Abstract
Corrosion is a common form of durability degradation of steel bridges. Corrosion morphology affects stress distribution under cyclic loads and causes strain concentrations in pits, thus affecting the mechanical properties of steel structures, including ultra-low cycle fatigue (ULCF). To precisely simulate corrosion morphology and investigate the ULCF failure mechanism of corroded steel piers, a sculpting method was applied to mesh units using three-dimensional surface morphology data of corroded steel specimens. Moreover, the ULCF crack-initiation life was numerically predicted using the finite element model based on the cyclic void growth model (CVGM). The cumulative equivalent plastic strain, cyclic void growth index, and critical void growth index of corroded steel piers with different corroded morphologies were compared. Results reveal that, regardless of whether the pier is corroded, fatigue cracks tend to initiate at the weld toe at corners when exposed to cyclic loads under an oblique direction at the pier top. Additionally, the ULCF crack-initiation life in a corroded pier is less than that in an uncorroded pier, and it is significantly affected by a reduction in the pier wall thickness. Corrosion pits affect the position of ULCF crack initiation in a steel pier and cracks tend to initiate at the bottom of pits with large depth-to-diameter ratios. In the case of minor corrosion, the corrosion morphology affects the seismic performance of piers to a small extent.
Highlights
Ultra-low cycle fatigue (ULCF) damage is the main failure form of steel pier structures under a strong earthquake due to large seismic plastic cyclic strain [1,2,3]

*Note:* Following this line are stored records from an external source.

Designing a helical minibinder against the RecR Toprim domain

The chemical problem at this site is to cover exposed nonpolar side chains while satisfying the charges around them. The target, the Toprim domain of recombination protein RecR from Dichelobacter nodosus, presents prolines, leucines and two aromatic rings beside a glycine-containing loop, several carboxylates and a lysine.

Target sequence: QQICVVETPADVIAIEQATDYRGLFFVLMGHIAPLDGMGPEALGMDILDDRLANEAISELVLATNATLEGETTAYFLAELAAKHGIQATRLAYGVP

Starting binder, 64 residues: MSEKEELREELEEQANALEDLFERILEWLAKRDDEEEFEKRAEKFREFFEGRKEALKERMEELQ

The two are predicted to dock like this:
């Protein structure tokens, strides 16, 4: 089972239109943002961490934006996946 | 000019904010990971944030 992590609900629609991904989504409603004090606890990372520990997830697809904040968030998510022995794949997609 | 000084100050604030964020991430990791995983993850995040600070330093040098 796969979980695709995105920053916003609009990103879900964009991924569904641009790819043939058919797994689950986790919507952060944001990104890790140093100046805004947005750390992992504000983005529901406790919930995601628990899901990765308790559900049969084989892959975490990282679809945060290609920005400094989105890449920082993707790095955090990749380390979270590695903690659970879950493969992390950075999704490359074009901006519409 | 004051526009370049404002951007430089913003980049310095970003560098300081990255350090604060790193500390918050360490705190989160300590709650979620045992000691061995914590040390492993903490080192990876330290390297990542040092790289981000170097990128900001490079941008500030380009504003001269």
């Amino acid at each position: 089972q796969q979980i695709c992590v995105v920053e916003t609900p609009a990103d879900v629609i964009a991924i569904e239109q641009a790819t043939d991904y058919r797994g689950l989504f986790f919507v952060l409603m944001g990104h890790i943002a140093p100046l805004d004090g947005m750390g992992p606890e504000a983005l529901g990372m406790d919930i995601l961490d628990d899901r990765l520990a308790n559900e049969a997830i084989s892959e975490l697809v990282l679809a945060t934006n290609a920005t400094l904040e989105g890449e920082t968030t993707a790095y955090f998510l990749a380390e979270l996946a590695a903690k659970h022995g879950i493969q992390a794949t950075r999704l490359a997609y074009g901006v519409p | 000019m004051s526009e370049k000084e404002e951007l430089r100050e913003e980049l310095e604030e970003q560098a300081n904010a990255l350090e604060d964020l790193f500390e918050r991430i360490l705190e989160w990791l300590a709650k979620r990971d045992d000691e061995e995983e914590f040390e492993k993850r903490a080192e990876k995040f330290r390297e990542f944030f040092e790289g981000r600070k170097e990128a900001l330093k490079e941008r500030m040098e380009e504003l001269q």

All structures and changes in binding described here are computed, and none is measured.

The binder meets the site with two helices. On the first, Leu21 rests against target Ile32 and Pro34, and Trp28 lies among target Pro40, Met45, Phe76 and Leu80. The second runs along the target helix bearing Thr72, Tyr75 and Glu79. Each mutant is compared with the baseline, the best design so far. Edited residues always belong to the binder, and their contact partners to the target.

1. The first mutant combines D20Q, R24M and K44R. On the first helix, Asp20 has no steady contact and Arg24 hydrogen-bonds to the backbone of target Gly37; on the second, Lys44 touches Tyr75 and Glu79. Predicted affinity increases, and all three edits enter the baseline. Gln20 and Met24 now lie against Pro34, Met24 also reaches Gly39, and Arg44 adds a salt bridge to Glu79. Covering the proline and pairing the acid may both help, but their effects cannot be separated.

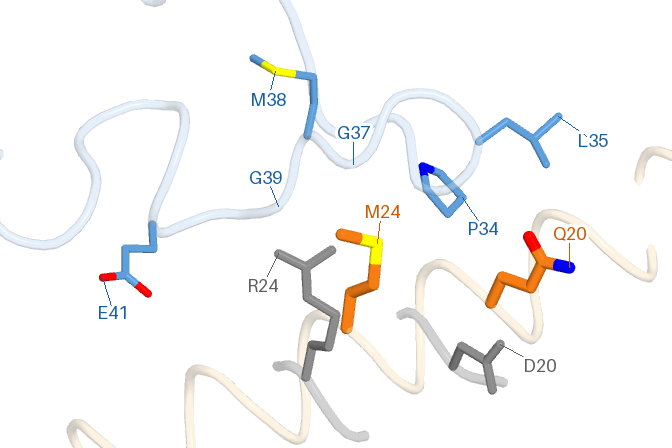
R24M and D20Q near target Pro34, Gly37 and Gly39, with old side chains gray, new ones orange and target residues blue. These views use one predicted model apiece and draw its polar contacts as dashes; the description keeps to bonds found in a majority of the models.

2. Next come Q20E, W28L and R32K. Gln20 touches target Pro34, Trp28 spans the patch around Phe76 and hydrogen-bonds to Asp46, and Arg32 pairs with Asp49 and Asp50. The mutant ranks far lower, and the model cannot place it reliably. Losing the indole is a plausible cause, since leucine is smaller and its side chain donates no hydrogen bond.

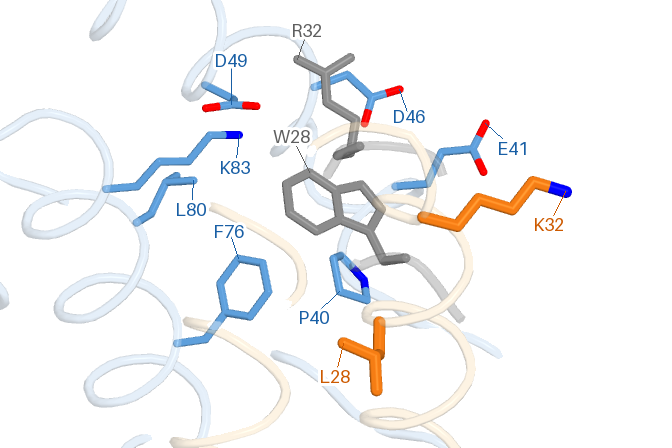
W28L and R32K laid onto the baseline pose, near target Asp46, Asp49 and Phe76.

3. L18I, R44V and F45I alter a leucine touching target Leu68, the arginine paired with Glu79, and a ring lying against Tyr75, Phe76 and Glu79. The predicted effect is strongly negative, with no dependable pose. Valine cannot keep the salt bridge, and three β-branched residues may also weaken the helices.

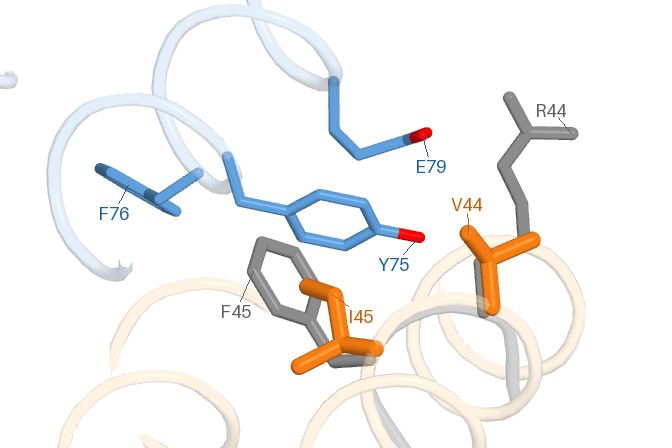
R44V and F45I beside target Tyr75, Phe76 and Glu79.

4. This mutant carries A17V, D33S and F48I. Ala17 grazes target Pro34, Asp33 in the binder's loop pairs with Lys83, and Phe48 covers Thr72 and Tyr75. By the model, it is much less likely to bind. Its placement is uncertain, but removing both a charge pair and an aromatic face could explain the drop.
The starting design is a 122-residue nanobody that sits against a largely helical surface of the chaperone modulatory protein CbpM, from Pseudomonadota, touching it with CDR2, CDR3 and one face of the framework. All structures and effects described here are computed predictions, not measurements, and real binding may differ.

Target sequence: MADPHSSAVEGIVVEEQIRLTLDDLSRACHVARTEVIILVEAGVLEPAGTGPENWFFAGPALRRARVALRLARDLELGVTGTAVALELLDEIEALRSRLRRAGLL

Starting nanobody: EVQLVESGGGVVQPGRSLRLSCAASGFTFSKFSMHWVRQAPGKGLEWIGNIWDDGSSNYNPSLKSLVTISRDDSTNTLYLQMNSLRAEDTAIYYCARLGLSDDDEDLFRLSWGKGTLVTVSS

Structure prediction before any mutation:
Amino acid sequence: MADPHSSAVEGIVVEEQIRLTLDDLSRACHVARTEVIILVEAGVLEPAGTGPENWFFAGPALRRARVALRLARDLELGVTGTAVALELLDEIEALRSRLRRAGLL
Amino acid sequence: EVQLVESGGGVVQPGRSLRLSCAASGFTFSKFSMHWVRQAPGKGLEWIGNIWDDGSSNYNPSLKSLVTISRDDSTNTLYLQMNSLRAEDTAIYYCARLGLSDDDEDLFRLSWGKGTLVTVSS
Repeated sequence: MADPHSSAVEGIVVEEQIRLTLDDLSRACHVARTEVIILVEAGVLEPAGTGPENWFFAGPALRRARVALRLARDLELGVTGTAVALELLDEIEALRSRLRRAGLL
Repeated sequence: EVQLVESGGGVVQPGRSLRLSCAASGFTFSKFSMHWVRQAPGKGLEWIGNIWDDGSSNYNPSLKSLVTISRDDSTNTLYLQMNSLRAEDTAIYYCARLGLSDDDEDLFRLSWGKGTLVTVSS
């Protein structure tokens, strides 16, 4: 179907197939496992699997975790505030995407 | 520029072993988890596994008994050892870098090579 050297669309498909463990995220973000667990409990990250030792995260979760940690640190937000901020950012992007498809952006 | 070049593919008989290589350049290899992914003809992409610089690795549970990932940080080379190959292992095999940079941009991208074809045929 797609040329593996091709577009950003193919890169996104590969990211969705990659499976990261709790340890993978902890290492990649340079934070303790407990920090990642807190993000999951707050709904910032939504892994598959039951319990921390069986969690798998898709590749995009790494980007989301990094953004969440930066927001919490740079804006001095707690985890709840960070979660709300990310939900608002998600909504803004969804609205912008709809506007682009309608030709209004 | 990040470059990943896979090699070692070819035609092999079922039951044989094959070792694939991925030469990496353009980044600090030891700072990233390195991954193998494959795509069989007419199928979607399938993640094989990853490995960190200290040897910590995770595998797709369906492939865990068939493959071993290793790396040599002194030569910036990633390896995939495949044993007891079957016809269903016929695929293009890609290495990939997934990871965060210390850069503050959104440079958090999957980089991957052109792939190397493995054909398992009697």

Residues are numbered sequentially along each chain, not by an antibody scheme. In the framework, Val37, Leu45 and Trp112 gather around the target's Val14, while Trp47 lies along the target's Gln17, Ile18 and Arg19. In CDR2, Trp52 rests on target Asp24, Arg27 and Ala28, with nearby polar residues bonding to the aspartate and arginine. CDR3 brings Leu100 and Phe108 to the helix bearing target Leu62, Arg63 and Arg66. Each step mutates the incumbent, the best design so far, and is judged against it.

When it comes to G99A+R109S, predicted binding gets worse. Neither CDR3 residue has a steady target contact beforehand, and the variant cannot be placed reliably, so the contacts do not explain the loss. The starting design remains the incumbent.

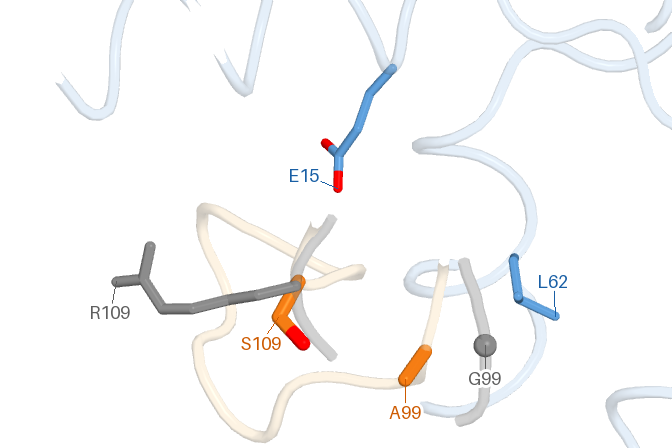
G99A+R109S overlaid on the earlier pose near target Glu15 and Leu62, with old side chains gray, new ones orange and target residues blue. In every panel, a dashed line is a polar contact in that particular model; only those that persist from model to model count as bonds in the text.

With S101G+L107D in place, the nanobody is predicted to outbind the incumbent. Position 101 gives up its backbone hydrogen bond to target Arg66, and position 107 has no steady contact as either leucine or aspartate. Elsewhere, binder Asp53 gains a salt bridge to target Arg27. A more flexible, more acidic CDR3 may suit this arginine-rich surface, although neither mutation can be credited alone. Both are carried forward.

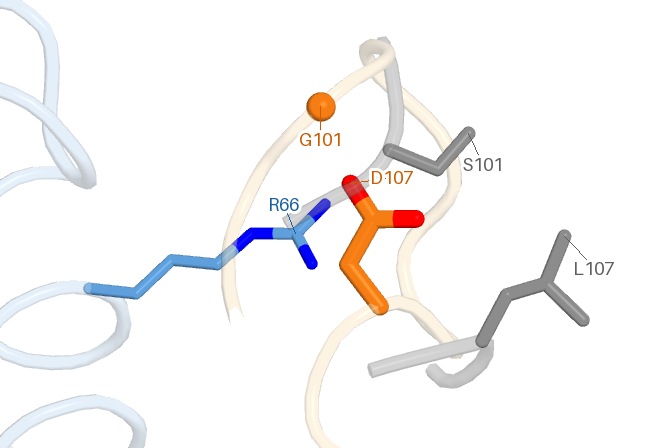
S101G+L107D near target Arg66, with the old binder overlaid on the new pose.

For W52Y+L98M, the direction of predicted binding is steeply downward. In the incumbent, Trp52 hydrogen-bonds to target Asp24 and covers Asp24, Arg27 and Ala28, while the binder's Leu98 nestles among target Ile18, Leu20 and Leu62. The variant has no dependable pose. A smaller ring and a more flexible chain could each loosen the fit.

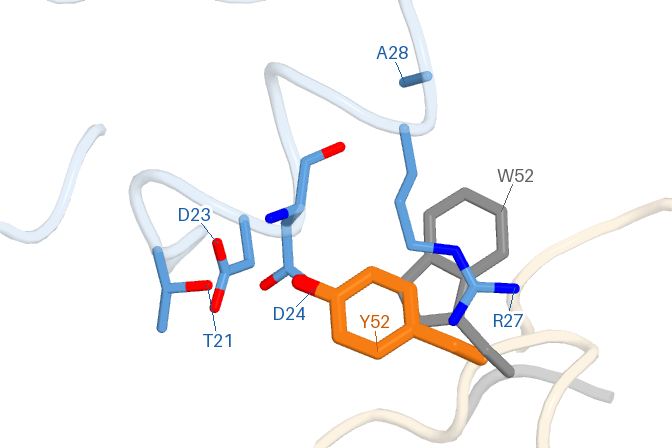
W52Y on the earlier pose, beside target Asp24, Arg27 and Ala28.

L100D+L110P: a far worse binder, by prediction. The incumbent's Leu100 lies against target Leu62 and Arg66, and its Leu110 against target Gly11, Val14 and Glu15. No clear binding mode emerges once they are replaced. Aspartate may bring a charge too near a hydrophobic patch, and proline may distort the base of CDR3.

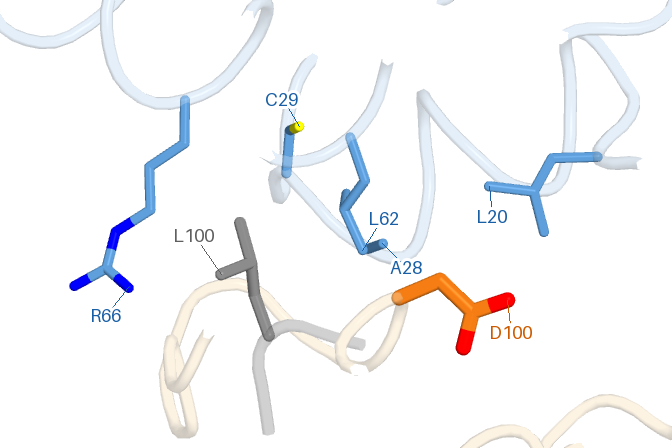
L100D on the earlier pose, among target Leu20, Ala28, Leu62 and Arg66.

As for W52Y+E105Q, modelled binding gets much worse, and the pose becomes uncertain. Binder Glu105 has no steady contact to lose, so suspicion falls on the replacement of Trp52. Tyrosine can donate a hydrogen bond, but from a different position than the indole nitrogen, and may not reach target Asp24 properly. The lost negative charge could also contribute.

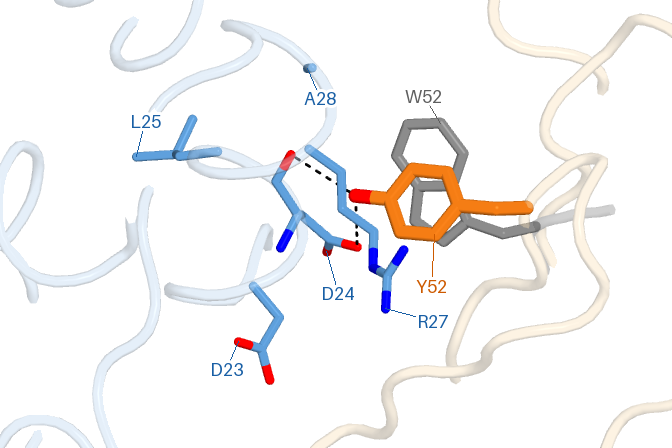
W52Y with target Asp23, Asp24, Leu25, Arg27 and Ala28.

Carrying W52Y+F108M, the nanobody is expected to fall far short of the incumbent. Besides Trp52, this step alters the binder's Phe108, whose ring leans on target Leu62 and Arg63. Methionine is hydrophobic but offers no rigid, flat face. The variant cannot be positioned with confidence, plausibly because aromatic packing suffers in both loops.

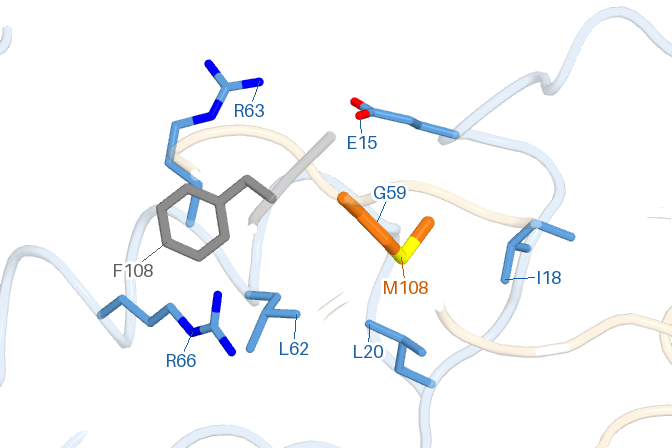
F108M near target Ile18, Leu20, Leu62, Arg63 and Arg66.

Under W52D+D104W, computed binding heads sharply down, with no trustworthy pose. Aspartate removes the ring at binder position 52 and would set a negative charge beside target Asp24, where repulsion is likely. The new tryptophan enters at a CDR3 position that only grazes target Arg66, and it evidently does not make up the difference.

This paper aims to study ULCF in corroded steel piers, we raised up a sculpting method to mesh units using three-dimensional surface morphology data of corroded steel specimens to precisely simulate the corrosion morphology of different corroded surfaces and numerically predicted the ULCF crack-initiation life using the finite element model (FEM) based on cyclic void growth model (CVGM)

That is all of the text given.